No obstante tan atrabiliaria forma de ser, durante la Segunda Guerra Mundial se convirtió muy rápido en un prestigioso físico teórico, lo cual influyó de manera decisiva para que el General Leslie Groves, temible militar a cargo del Proyecto Manhattan, lo designe como director del Laboratorio de Los Álamos, donde, en el mayor secreto el Presidente Franklin Roosevelt —luego de recibir el 2 de agosto de 1939 una carta confidencial de Albert Einstein (quien luego se arrepintió) y Léo Szilárd especulando que el Japón trabajaba en un emprendimiento similar—, autorizó se llevasen a cabo las investigaciones que finalmente desembocaron en la invención, en el tiempo récord de cinco años (1940/1945), de la bomba atómica. La primera detonación de esa arma que puso a la humanidad al borde del cataclismo, a pesar de haber sido bautizada para el ensayo con el tramposo apelativo de Trinity, tuvo lugar el 16 de julio de 1945, 20 días antes de los bombardeos a Hiroshima y Nagasaki, con un saldo de más de 200.000 muertos y secuelas extendidas a lo largo de varias décadas, en el desierto de Nuevo México, a donde Oppenheimer, para entonces aquejado de colitis, tuberculosis y frecuentes ataques depresivos, se había mudado.
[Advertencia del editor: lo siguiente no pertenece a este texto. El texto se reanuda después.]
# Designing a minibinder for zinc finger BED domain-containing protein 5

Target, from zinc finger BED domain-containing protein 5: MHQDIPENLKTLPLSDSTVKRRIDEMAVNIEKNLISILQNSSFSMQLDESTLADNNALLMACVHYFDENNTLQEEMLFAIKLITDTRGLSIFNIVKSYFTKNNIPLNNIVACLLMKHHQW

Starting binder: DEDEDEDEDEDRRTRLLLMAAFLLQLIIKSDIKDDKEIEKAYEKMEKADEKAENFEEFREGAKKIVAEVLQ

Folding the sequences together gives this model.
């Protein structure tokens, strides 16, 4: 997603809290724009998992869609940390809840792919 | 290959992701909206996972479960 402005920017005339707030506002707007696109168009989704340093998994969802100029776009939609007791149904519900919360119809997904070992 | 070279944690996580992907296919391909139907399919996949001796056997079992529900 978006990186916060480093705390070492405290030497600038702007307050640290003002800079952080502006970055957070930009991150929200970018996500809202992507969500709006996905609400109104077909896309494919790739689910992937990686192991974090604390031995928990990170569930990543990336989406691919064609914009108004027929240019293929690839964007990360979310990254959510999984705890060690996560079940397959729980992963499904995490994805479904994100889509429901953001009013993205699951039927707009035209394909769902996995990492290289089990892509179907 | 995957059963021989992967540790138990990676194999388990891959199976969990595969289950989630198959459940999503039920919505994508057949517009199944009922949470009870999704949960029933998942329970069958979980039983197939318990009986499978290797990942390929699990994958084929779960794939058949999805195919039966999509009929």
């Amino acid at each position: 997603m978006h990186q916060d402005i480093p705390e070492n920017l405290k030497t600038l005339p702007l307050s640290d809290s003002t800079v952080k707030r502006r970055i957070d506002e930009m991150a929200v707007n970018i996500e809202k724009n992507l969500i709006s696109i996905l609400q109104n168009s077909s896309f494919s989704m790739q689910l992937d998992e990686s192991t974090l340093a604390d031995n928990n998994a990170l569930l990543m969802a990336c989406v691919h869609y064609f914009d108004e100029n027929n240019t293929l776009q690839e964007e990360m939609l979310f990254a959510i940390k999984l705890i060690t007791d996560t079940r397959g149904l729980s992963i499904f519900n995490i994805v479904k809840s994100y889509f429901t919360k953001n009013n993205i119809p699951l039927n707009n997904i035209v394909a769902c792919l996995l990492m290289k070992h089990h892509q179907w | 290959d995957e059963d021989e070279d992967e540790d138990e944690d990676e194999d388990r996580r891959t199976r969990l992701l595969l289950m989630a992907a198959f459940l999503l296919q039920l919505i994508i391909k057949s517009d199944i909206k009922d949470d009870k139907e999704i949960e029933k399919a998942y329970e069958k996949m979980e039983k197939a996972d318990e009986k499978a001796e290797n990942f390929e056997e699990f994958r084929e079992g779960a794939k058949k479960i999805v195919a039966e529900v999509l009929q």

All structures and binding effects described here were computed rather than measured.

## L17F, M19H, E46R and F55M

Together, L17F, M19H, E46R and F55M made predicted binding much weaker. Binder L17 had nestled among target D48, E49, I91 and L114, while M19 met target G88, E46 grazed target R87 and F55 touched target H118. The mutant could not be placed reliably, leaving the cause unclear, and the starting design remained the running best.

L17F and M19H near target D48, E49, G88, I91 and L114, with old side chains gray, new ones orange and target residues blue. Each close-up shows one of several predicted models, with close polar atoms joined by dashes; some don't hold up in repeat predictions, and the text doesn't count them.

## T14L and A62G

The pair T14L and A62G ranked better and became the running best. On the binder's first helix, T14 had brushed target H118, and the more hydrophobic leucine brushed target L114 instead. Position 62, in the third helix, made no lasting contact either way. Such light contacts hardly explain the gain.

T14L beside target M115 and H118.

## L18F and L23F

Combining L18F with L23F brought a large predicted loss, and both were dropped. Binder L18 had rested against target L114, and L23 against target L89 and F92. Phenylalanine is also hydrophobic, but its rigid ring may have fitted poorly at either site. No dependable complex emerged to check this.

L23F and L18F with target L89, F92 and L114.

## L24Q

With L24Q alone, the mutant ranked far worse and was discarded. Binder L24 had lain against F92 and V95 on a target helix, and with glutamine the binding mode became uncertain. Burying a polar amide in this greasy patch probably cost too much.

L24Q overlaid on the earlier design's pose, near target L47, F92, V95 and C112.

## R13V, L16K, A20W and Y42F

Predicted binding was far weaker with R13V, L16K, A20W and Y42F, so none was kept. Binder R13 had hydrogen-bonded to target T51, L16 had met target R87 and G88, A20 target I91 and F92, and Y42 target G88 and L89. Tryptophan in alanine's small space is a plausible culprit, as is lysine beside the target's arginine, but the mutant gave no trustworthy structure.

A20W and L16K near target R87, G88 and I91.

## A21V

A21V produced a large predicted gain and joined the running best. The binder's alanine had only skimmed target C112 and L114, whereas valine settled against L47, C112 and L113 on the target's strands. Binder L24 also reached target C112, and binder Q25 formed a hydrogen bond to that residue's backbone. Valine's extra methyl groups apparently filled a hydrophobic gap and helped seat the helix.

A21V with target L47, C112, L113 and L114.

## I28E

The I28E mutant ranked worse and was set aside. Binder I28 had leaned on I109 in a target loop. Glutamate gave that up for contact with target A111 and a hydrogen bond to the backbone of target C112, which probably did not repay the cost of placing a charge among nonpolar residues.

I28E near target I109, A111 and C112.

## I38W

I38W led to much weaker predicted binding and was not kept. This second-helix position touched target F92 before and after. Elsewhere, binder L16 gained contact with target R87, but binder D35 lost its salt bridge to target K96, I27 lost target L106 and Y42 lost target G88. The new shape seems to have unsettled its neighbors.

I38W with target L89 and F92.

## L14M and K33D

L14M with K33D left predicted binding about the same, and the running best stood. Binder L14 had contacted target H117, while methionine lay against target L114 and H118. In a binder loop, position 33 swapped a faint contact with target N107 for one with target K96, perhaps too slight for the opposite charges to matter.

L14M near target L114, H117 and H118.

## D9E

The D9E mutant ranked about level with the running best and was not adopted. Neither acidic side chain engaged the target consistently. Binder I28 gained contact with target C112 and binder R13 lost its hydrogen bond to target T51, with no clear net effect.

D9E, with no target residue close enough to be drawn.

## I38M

Y no es que el personaje en cuestión dejara de inferir la magnitud de los daños que su invento podía comportar, pero, al mismo tiempo, especulaba que esa era la única manera de ponerle un punto final a las guerras en general. En cualquier caso él mismo contó que al observar el enorme hongo de fuego encendido por la explosión le vino a la memoria una frase del Bhagavad-gita, el texto sagrado del hinduismo: “El Todopoderoso abrió las puertas del cielo y la luz de mil soles cantó a coro: me he convertido en la Muerte, el destructor de mundos”. Cabe mencionar que cuando el presidente Truman, personaje por lo demás mediocre quien había sucedido a Roosevelt, ordenó, presionado por los más recalcitrantes militares anticomunistas, proceder con aquel bombardeo genocida, Alemania ya se había rendido y Japón negociaba su rendición, de modo que ese horror fue en realidad un nada gratuito guiño disuasivo hacia Moscú y a la vez la advertencia interna y externa de lo peligroso que resultaba enfrentarse al complejo militar-industrial, verdadero detentor del poder imperial norteamericano.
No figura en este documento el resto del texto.